> [Problem] Set each record down exactly, excluding all images.
Content starts
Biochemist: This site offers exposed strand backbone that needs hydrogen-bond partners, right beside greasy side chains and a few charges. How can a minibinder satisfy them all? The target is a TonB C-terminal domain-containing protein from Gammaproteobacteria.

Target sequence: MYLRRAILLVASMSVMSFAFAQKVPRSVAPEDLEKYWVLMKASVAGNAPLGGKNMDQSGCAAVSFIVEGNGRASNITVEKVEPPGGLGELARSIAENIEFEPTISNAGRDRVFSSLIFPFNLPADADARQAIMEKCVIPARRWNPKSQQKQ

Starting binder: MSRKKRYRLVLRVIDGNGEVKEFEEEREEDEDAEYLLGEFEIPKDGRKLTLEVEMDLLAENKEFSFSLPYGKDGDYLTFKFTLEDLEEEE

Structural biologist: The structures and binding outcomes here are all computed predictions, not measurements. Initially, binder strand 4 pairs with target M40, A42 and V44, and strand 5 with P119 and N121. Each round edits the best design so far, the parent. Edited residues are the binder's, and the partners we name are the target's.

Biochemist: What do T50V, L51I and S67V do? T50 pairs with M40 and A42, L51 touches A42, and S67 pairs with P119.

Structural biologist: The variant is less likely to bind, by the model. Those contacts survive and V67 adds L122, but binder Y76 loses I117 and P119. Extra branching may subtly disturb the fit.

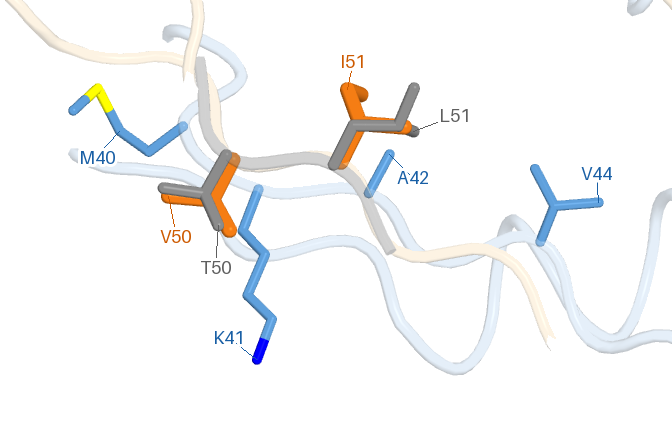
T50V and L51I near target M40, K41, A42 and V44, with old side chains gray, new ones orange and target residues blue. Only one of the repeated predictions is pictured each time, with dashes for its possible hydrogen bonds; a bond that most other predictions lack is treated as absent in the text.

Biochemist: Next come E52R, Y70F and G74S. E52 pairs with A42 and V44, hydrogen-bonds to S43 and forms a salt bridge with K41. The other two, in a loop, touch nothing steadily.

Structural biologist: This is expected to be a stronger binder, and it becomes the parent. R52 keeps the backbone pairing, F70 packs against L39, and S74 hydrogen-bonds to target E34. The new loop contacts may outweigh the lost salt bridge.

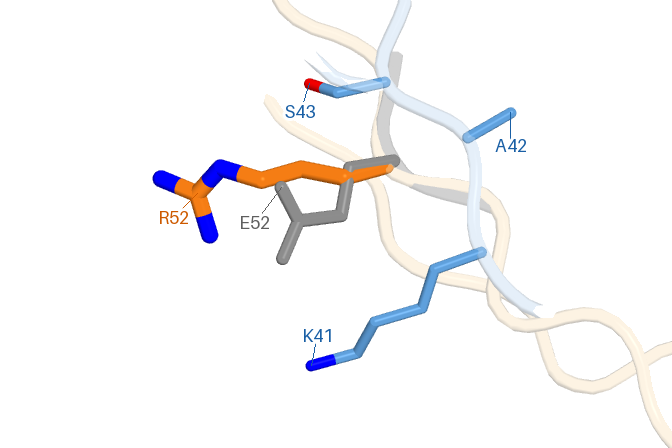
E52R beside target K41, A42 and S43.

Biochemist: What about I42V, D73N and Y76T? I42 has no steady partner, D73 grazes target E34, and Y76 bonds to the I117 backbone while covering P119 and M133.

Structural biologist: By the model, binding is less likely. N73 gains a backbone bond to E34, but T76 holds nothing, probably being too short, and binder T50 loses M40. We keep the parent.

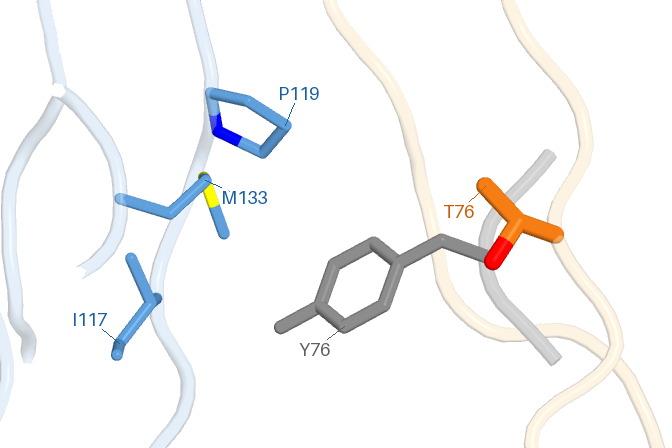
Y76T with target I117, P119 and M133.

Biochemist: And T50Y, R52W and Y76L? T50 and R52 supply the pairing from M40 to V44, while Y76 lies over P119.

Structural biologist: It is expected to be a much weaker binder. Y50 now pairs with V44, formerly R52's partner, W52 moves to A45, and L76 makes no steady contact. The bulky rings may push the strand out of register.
Content ends
> [Answer area]
Biochemist: This site offers exposed strand backbone that needs hydrogen-bond partners, right beside greasy side chains and a few charges. How can a minibinder satisfy them all? The target is a TonB C-terminal domain-containing protein from Gammaproteobacteria.

Target sequence: MYLRRAILLVASMSVMSFAFAQKVPRSVAPEDLEKYWVLMKASVAGNAPLGGKNMDQSGCAAVSFIVEGNGRASNITVEKVEPPGGLGELARSIAENIEFEPTISNAGRDRVFSSLIFPFNLPADADARQAIMEKCVIPARRWNPKSQQKQ

Starting binder: MSRKKRYRLVLRVIDGNGEVKEFEEEREEDEDAEYLLGEFEIPKDGRKLTLEVEMDLLAENKEFSFSLPYGKDGDYLTFKFTLEDLEEEE

Structural biologist: The structures and binding outcomes here are all computed predictions, not measurements. Initially, binder strand 4 pairs with target M40, A42 and V44, and strand 5 with P119 and N121. Each round edits the best design so far, the parent. Edited residues are the binder's, and the partners we name are the target's.

Biochemist: What do T50V, L51I and S67V do? T50 pairs with M40 and A42, L51 touches A42, and S67 pairs with P119.

Structural biologist: The variant is less likely to bind, by the model. Those contacts survive and V67 adds L122, but binder Y76 loses I117 and P119. Extra branching may subtly disturb the fit.

T50V and L51I near target M40, K41, A42 and V44, with old side chains gray, new ones orange and target residues blue. Only one of the repeated predictions is pictured each time, with dashes for its possible hydrogen bonds; a bond that most other predictions lack is treated as absent in the text.

Biochemist: Next come E52R, Y70F and G74S. E52 pairs with A42 and V44, hydrogen-bonds to S43 and forms a salt bridge with K41. The other two, in a loop, touch nothing steadily.

Structural biologist: This is expected to be a stronger binder, and it becomes the parent. R52 keeps the backbone pairing, F70 packs against L39, and S74 hydrogen-bonds to target E34. The new loop contacts may outweigh the lost salt bridge.

E52R beside target K41, A42 and S43.

Biochemist: What about I42V, D73N and Y76T? I42 has no steady partner, D73 grazes target E34, and Y76 bonds to the I117 backbone while covering P119 and M133.

Structural biologist: By the model, binding is less likely. N73 gains a backbone bond to E34, but T76 holds nothing, probably being too short, and binder T50 loses M40. We keep the parent.

Y76T with target I117, P119 and M133.

Biochemist: And T50Y, R52W and Y76L? T50 and R52 supply the pairing from M40 to V44, while Y76 lies over P119.

Structural biologist: It is expected to be a much weaker binder. Y50 now pairs with V44, formerly R52's partner, W52 moves to A45, and L76 makes no steady contact. The bulky rings may push the strand out of register.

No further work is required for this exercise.